§ Action item:
Please transcribe the data below exactly. Leave the pictures out.
┌─ Given entries
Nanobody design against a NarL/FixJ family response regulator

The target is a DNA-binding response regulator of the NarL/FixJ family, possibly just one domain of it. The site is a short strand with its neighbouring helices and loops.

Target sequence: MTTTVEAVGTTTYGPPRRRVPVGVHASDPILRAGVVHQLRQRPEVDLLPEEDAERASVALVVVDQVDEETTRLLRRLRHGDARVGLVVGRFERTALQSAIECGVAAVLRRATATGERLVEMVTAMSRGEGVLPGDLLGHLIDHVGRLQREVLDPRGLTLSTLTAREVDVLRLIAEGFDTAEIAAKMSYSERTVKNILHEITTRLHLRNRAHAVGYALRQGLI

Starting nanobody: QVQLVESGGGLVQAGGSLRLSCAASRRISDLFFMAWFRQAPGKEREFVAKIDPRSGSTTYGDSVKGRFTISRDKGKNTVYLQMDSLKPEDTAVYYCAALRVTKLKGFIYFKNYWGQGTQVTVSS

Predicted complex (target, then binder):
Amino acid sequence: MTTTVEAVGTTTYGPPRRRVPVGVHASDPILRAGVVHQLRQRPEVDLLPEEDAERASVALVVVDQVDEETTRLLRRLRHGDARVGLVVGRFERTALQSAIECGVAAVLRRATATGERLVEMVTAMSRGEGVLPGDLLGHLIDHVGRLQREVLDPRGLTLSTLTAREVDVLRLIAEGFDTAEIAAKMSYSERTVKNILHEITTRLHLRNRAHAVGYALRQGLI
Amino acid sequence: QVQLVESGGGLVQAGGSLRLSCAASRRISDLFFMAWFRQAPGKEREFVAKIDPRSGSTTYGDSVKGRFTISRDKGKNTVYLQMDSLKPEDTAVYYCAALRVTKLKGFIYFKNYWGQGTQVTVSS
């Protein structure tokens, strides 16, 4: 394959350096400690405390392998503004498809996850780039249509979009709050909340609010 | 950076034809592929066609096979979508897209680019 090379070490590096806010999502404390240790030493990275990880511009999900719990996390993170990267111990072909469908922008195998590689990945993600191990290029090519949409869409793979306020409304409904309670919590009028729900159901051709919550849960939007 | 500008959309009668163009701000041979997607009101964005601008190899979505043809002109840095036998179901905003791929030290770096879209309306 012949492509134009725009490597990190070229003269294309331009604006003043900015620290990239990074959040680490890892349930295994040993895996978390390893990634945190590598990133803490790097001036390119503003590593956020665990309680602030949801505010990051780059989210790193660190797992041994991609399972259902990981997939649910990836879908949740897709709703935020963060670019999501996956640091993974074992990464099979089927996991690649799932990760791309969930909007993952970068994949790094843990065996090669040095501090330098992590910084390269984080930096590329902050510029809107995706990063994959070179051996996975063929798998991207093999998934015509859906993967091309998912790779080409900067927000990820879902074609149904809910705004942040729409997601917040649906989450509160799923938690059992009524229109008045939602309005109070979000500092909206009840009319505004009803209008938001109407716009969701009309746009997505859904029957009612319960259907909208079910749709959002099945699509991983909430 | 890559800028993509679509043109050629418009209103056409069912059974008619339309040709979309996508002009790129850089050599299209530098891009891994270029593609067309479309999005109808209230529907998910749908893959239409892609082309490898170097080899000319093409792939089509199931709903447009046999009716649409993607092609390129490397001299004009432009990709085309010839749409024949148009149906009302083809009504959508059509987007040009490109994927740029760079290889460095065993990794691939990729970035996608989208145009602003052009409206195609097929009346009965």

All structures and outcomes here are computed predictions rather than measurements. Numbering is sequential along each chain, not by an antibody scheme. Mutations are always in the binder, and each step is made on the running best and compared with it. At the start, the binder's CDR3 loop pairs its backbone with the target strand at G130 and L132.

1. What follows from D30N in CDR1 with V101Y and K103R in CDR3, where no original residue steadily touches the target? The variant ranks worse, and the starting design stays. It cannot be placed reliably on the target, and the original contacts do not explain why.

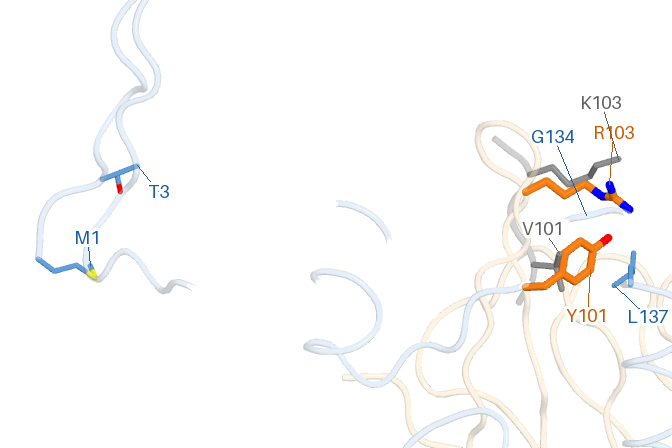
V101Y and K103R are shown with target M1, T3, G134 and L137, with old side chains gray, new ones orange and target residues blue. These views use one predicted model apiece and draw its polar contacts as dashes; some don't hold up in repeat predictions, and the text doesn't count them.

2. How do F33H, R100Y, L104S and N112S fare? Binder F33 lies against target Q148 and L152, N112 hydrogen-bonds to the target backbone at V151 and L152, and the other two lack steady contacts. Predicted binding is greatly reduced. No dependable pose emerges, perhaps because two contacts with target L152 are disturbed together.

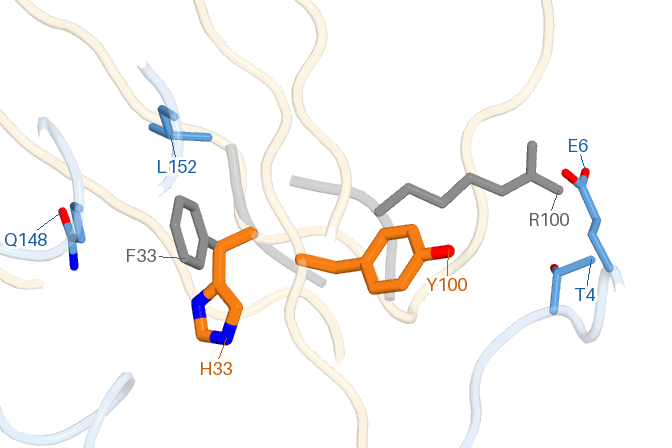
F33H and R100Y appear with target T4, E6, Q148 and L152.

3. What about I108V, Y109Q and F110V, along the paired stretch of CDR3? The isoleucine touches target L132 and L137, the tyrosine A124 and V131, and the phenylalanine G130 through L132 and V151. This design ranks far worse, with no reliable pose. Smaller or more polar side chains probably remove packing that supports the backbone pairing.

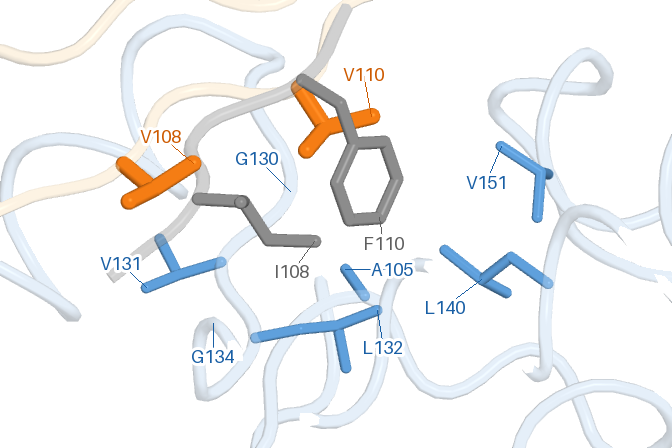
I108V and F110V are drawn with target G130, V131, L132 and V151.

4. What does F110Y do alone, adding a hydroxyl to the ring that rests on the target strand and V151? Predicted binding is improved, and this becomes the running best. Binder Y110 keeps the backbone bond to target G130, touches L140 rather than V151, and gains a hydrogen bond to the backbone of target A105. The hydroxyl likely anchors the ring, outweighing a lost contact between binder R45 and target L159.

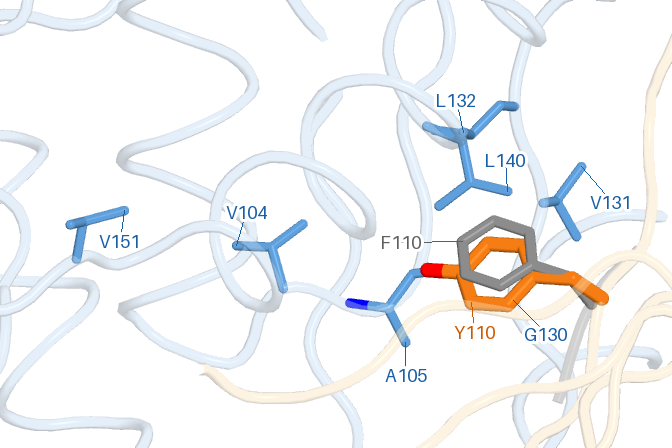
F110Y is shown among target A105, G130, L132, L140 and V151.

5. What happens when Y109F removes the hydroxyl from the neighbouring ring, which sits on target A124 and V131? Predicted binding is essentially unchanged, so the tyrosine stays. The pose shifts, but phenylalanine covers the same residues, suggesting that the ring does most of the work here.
└─
§ Written response:
Nanobody design against a NarL/FixJ family response regulator

The target is a DNA-binding response regulator of the NarL/FixJ family, possibly just one domain of it. The site is a short strand with its neighbouring helices and loops.

Target sequence: MTTTVEAVGTTTYGPPRRRVPVGVHASDPILRAGVVHQLRQRPEVDLLPEEDAERASVALVVVDQVDEETTRLLRRLRHGDARVGLVVGRFERTALQSAIECGVAAVLRRATATGERLVEMVTAMSRGEGVLPGDLLGHLIDHVGRLQREVLDPRGLTLSTLTAREVDVLRLIAEGFDTAEIAAKMSYSERTVKNILHEITTRLHLRNRAHAVGYALRQGLI

Starting nanobody: QVQLVESGGGLVQAGGSLRLSCAASRRISDLFFMAWFRQAPGKEREFVAKIDPRSGSTTYGDSVKGRFTISRDKGKNTVYLQMDSLKPEDTAVYYCAALRVTKLKGFIYFKNYWGQGTQVTVSS

Predicted complex (target, then binder):
Amino acid sequence: MTTTVEAVGTTTYGPPRRRVPVGVHASDPILRAGVVHQLRQRPEVDLLPEEDAERASVALVVVDQVDEETTRLLRRLRHGDARVGLVVGRFERTALQSAIECGVAAVLRRATATGERLVEMVTAMSRGEGVLPGDLLGHLIDHVGRLQREVLDPRGLTLSTLTAREVDVLRLIAEGFDTAEIAAKMSYSERTVKNILHEITTRLHLRNRAHAVGYALRQGLI
Amino acid sequence: QVQLVESGGGLVQAGGSLRLSCAASRRISDLFFMAWFRQAPGKEREFVAKIDPRSGSTTYGDSVKGRFTISRDKGKNTVYLQMDSLKPEDTAVYYCAALRVTKLKGFIYFKNYWGQGTQVTVSS
């Protein structure tokens, strides 16, 4: 394959350096400690405390392998503004498809996850780039249509979009709050909340609010 | 950076034809592929066609096979979508897209680019 090379070490590096806010999502404390240790030493990275990880511009999900719990996390993170990267111990072909469908922008195998590689990945993600191990290029090519949409869409793979306020409304409904309670919590009028729900159901051709919550849960939007 | 500008959309009668163009701000041979997607009101964005601008190899979505043809002109840095036998179901905003791929030290770096879209309306 012949492509134009725009490597990190070229003269294309331009604006003043900015620290990239990074959040680490890892349930295994040993895996978390390893990634945190590598990133803490790097001036390119503003590593956020665990309680602030949801505010990051780059989210790193660190797992041994991609399972259902990981997939649910990836879908949740897709709703935020963060670019999501996956640091993974074992990464099979089927996991690649799932990760791309969930909007993952970068994949790094843990065996090669040095501090330098992590910084390269984080930096590329902050510029809107995706990063994959070179051996996975063929798998991207093999998934015509859906993967091309998912790779080409900067927000990820879902074609149904809910705004942040729409997601917040649906989450509160799923938690059992009524229109008045939602309005109070979000500092909206009840009319505004009803209008938001109407716009969701009309746009997505859904029957009612319960259907909208079910749709959002099945699509991983909430 | 890559800028993509679509043109050629418009209103056409069912059974008619339309040709979309996508002009790129850089050599299209530098891009891994270029593609067309479309999005109808209230529907998910749908893959239409892609082309490898170097080899000319093409792939089509199931709903447009046999009716649409993607092609390129490397001299004009432009990709085309010839749409024949148009149906009302083809009504959508059509987007040009490109994927740029760079290889460095065993990794691939990729970035996608989208145009602003052009409206195609097929009346009965």

All structures and outcomes here are computed predictions rather than measurements. Numbering is sequential along each chain, not by an antibody scheme. Mutations are always in the binder, and each step is made on the running best and compared with it. At the start, the binder's CDR3 loop pairs its backbone with the target strand at G130 and L132.

1. What follows from D30N in CDR1 with V101Y and K103R in CDR3, where no original residue steadily touches the target? The variant ranks worse, and the starting design stays. It cannot be placed reliably on the target, and the original contacts do not explain why.

V101Y and K103R are shown with target M1, T3, G134 and L137, with old side chains gray, new ones orange and target residues blue. These views use one predicted model apiece and draw its polar contacts as dashes; some don't hold up in repeat predictions, and the text doesn't count them.

2. How do F33H, R100Y, L104S and N112S fare? Binder F33 lies against target Q148 and L152, N112 hydrogen-bonds to the target backbone at V151 and L152, and the other two lack steady contacts. Predicted binding is greatly reduced. No dependable pose emerges, perhaps because two contacts with target L152 are disturbed together.

F33H and R100Y appear with target T4, E6, Q148 and L152.

3. What about I108V, Y109Q and F110V, along the paired stretch of CDR3? The isoleucine touches target L132 and L137, the tyrosine A124 and V131, and the phenylalanine G130 through L132 and V151. This design ranks far worse, with no reliable pose. Smaller or more polar side chains probably remove packing that supports the backbone pairing.

I108V and F110V are drawn with target G130, V131, L132 and V151.

4. What does F110Y do alone, adding a hydroxyl to the ring that rests on the target strand and V151? Predicted binding is improved, and this becomes the running best. Binder Y110 keeps the backbone bond to target G130, touches L140 rather than V151, and gains a hydrogen bond to the backbone of target A105. The hydroxyl likely anchors the ring, outweighing a lost contact between binder R45 and target L159.

F110Y is shown among target A105, G130, L132, L140 and V151.

5. What happens when Y109F removes the hydroxyl from the neighbouring ring, which sits on target A124 and V131? Predicted binding is essentially unchanged, so the tyrosine stays. The pose shifts, but phenylalanine covers the same residues, suggesting that the ring does most of the work here.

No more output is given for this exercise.